Есть ещё взгляд на 90-е поверх личного опыта, и он не совпадает с личным ощущением. Мне кажется, 90-е — это важнейшее время в истории нашей страны, которое рано или поздно страна начнёт вспоминать с благодарностью. Сейчас эти годы воспринимают как национальную катастрофу, разруху, упадок, деградацию, беспредел и так далее, но тогда действовал и мощнейший созидательный тренд. Тот мир, в котором мы сейчас живём, во многом создан именно в 90-е. Тогда были созданы важнейшие институты нашего общества — институт выборов и институт частной собственности. Пускай сейчас они живут не очень хорошо, работают сикось-накось, но тем не менее они уже есть, они легитимны в умах людей. И это, безусловно, заслуга 90-х годов. Просто у государства тогда не было задачи сделать жизнь народа легче и лучше, у государства была задача создать эти институты. И, как ни странно, наше кривое-косое государство с этой задачей справилось. 90-е, я думаю, это время ещё очень недооцененное.

О драме эпохи

— Можно сказать, что Виктор Служкин из романа «Географ глобус пропил» — герой 90-х. Вообще его очень часто подвёрстывают под известный литературный типаж лишнего человека, но Виктор Служкин — это не лишний человек. Как литературный герой он происходит не от Онегина с Печориным, не от Зилова из «Утиной охоты». Служкин — это литературный тип, который можно назвать идеальным человеком. Его литературный предшественник — это князь Мышкин. При всём этом Служкин — герой нашего времени.

Что это за фигура такая — «герой нашего времени»? У каждой эпохи есть своя главная драма, и, если литературный персонаж своей личной драмой совпадает с главной драмой эпохи, он автоматически становится героем нашего времени.
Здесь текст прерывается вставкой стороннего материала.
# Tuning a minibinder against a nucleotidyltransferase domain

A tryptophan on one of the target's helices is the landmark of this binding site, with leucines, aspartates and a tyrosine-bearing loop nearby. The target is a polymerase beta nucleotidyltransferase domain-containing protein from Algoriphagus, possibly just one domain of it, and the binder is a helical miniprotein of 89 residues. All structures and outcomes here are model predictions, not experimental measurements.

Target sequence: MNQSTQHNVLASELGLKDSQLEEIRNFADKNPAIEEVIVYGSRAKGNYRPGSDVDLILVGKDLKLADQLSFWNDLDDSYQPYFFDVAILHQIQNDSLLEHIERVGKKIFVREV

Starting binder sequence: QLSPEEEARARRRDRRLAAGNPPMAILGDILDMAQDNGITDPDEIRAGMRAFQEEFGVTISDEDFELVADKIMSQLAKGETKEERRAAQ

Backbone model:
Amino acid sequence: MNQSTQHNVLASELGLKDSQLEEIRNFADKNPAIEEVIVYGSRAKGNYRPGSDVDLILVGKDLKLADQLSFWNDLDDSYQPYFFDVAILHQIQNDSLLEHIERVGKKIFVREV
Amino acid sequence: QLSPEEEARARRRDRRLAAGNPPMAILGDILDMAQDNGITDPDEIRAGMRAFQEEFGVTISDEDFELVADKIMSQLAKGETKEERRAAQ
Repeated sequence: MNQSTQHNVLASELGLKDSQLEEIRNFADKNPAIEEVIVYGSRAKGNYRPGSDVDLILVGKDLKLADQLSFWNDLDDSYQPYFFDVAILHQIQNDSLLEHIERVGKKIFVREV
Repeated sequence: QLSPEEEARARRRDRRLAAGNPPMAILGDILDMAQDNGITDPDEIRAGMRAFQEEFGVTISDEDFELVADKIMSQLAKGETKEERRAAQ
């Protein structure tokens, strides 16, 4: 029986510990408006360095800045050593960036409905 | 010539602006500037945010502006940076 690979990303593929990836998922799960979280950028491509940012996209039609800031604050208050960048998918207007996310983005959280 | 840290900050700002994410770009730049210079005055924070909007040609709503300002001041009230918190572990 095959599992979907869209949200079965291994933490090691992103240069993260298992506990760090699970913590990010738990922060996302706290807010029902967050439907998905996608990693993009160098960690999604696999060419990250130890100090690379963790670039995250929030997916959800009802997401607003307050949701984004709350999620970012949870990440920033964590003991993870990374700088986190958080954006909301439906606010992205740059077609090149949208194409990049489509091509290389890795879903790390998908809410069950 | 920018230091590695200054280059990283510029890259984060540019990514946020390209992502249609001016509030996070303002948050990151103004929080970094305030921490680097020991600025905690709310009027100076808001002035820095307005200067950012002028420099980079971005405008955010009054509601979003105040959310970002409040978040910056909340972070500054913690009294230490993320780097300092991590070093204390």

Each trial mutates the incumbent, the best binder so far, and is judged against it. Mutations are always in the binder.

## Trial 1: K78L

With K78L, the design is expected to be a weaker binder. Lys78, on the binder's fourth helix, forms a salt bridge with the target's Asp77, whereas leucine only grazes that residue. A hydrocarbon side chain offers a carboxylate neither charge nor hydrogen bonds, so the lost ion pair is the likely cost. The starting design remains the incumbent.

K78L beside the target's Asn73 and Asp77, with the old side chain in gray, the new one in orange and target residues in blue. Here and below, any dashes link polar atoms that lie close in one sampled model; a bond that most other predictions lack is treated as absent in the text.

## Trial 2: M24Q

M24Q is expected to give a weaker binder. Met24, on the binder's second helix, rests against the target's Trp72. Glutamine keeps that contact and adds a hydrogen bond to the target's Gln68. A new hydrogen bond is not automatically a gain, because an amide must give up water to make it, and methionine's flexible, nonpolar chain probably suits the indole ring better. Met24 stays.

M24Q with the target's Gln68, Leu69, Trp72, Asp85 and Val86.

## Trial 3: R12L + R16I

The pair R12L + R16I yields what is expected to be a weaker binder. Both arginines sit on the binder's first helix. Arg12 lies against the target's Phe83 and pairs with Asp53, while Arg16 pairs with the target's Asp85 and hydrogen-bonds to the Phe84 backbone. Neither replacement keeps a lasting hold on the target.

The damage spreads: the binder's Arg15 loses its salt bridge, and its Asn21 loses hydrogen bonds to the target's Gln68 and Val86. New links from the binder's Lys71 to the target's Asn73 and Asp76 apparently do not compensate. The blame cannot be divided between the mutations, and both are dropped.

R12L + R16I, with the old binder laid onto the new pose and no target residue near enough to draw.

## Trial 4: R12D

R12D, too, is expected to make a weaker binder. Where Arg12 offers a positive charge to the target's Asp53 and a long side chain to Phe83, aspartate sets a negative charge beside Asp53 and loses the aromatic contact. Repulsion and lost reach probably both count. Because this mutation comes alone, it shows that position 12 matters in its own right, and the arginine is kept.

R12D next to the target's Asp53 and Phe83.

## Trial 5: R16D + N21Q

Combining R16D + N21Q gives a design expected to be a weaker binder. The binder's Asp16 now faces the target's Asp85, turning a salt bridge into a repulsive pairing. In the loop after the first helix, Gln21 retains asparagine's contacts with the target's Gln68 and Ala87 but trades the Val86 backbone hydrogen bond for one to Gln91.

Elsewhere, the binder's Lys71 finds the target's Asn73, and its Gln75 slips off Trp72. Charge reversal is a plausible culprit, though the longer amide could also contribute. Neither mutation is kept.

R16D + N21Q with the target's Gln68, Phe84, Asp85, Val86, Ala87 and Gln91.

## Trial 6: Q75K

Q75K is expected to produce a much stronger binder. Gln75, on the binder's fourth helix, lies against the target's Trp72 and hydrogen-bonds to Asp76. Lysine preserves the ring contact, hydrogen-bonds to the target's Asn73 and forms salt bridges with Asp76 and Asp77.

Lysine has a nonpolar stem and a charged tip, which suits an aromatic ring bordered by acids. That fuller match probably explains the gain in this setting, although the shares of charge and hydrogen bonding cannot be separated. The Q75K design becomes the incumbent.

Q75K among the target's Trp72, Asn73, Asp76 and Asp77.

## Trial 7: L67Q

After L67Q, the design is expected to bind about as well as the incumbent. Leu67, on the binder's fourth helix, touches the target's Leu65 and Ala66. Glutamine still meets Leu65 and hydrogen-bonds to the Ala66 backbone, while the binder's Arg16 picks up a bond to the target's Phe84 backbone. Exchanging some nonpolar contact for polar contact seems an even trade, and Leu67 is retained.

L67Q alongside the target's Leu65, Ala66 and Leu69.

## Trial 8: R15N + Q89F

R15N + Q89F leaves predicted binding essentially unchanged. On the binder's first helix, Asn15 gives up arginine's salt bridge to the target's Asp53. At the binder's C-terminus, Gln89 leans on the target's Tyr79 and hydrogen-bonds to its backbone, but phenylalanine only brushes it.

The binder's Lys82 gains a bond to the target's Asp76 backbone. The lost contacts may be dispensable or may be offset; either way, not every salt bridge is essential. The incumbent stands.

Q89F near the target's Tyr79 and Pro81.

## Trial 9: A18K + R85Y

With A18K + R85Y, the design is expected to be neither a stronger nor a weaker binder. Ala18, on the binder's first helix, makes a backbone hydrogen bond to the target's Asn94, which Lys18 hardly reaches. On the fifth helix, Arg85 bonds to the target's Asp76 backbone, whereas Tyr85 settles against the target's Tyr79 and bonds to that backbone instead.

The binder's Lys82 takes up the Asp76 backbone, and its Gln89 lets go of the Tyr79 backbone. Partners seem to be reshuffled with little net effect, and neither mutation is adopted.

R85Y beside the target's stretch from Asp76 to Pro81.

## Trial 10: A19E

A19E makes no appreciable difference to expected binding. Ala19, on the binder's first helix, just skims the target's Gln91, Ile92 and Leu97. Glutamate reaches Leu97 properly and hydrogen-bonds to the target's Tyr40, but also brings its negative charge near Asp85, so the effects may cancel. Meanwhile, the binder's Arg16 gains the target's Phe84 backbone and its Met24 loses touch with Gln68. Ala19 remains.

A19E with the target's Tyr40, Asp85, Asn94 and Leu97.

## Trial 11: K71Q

Возьмите того же самого Печорина. Перенесите его на 25 лет назад в 1812 год — та же самая дворянская среда, уровень образования, та же самая страна, но ведь в 1812 году Печорин не будет героем нашего времени, он будет каким-то отщепенцем, от которого всё общество отвернулось. Почему же в 30-е годы, когда Лермонтов писал Печорина, Печорин оказался героем нашего времени? Потому что в 1812 году был национальный подъём, и этот подъём возглавляла аристократия, дворянство, а в 30-е годы дворянство испытывало упадок. И личное моральное падение Печорина соответствует упадку дворянства России того времени, поэтому Печорин становится «героем нашего времени».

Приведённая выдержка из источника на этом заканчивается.